4. Who is your competition?  Use search engine ‘keywords’ connected with what you write about.  Who pops up on the radar?  Study the competition. What are they doing better than you and what can you learn from them?
5. Your bio - Write a brief bio to ‘introduce you’ wherever your name appears online. Include your website, email address, publisher addy, professional experience, publications (online and off), self-published works and professional connections.
6. Pictures say it all - Display online photos of yourself doing what you do. Post shots of you writing in your office, at book signings, speaking at conferences, workshops, and even doing research. 
7. Invest in yourself – It does take money to build a platform.  Make the most of the resources and tools you already have.  Take time to post an ad or affiliate link on your website or blog.
8. Plan an event - Plan an event with a time limit (like one week only, or 30 days). Create an exciting environment surrounding the genre you write.  Draw in your readers and encourage them to interact with one another.  Be loyal to your fans and they will be loyal to you and keep coming back for more.
9. It’s free – Correlate an item that coincides with your book (genre) and give it away for free.  I write Indian historicals and did a giveaway drawing for a dream catcher I made. People love free.
10. Write-down your ideas – We get new ideas at the most unexpected times.  Reading will give us ideas, a movie, magazine, a conversation, or even in a dream.  You tell yourself you’re going to remember it – and then all you remember is thinking you’ll remember it!  You must get in the habit of writing your ideas down.  Carry a small notebook in your purse and make sure you keep a flashlight and pad and pencil by your bedside.  Spend time brain-storming ideas and jotting them down into your notebook.

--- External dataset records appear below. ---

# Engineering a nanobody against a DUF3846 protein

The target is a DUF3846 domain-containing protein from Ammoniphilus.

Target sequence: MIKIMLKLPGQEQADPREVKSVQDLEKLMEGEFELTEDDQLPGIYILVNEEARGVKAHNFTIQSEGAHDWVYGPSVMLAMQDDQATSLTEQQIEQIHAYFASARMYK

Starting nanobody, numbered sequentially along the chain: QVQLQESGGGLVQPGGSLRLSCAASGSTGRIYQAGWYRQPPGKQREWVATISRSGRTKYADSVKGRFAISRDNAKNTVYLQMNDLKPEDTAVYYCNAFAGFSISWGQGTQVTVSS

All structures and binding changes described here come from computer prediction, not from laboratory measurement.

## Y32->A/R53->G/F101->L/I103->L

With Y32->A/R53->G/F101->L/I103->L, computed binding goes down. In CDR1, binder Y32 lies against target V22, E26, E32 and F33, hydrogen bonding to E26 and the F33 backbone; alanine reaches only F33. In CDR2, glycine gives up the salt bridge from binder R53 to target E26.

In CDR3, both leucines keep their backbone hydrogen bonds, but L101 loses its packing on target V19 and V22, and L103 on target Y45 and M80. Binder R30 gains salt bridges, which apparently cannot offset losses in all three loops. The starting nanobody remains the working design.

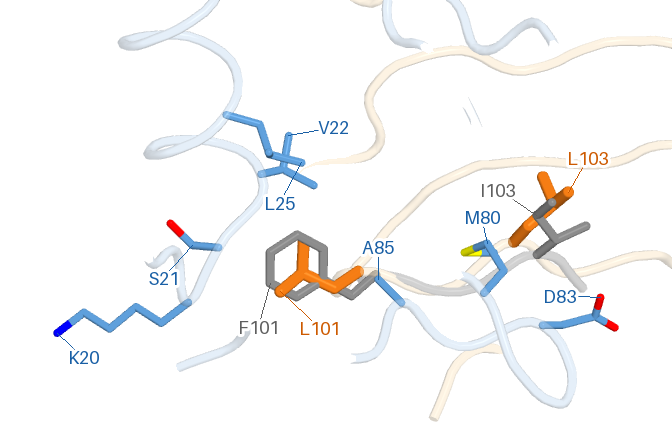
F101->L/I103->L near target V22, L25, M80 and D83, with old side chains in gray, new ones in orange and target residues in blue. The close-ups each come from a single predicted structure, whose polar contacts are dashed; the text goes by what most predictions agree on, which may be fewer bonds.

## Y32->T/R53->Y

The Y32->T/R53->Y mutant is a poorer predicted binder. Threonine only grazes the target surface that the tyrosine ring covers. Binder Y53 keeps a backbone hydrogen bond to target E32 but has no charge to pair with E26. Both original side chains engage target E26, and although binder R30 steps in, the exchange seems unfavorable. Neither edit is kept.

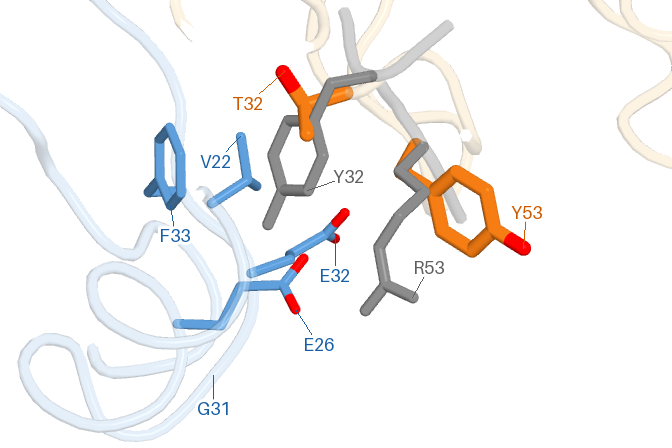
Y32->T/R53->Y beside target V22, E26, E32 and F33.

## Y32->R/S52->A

11.  Don’t reinvent the wheel – Articles and blogs you’ve already written should be redistributed to new outlets.  There is always a ‘new’ place for old writing – make it work for you all over again.
12. Do reviews – If you take the time to read a book – take the time to do a review.  Post your review on sites like GoodReads, Amazon.com and Red Room. Singing the praises of your all-time favorites will get your name out there too.
13. Involve your readers – We all like a little fun and with a reward . . . how fun is that?   Get your reader to respond to a photo, clue or game, or create a fun riddle.  If they answer – enter them in a drawing for a free book, calendar, or signed postcard.  
14. Always respond - It only takes a couple of minutes to reply to those who took time to comment on your blog. Thank people who enter contests.  It’s worth your while to spend a little time with those who’ve gone out of their way to connect with you.  Bottom line – it’s great to make new friends.
15. Do you want a partnerships?  Is there someone out there you’d love to form a partnership with?  They won’t know unless you ask.  Like Ginger did when she asked if I’d like to partner-up her on Dishin’ it Out.  I was totally surprised, honored, and excited!   There should be no strings attached — but real partnerships should be equally beneficial with both participants gaining something specific.  Who would you like to be partner with?  Reach out to them.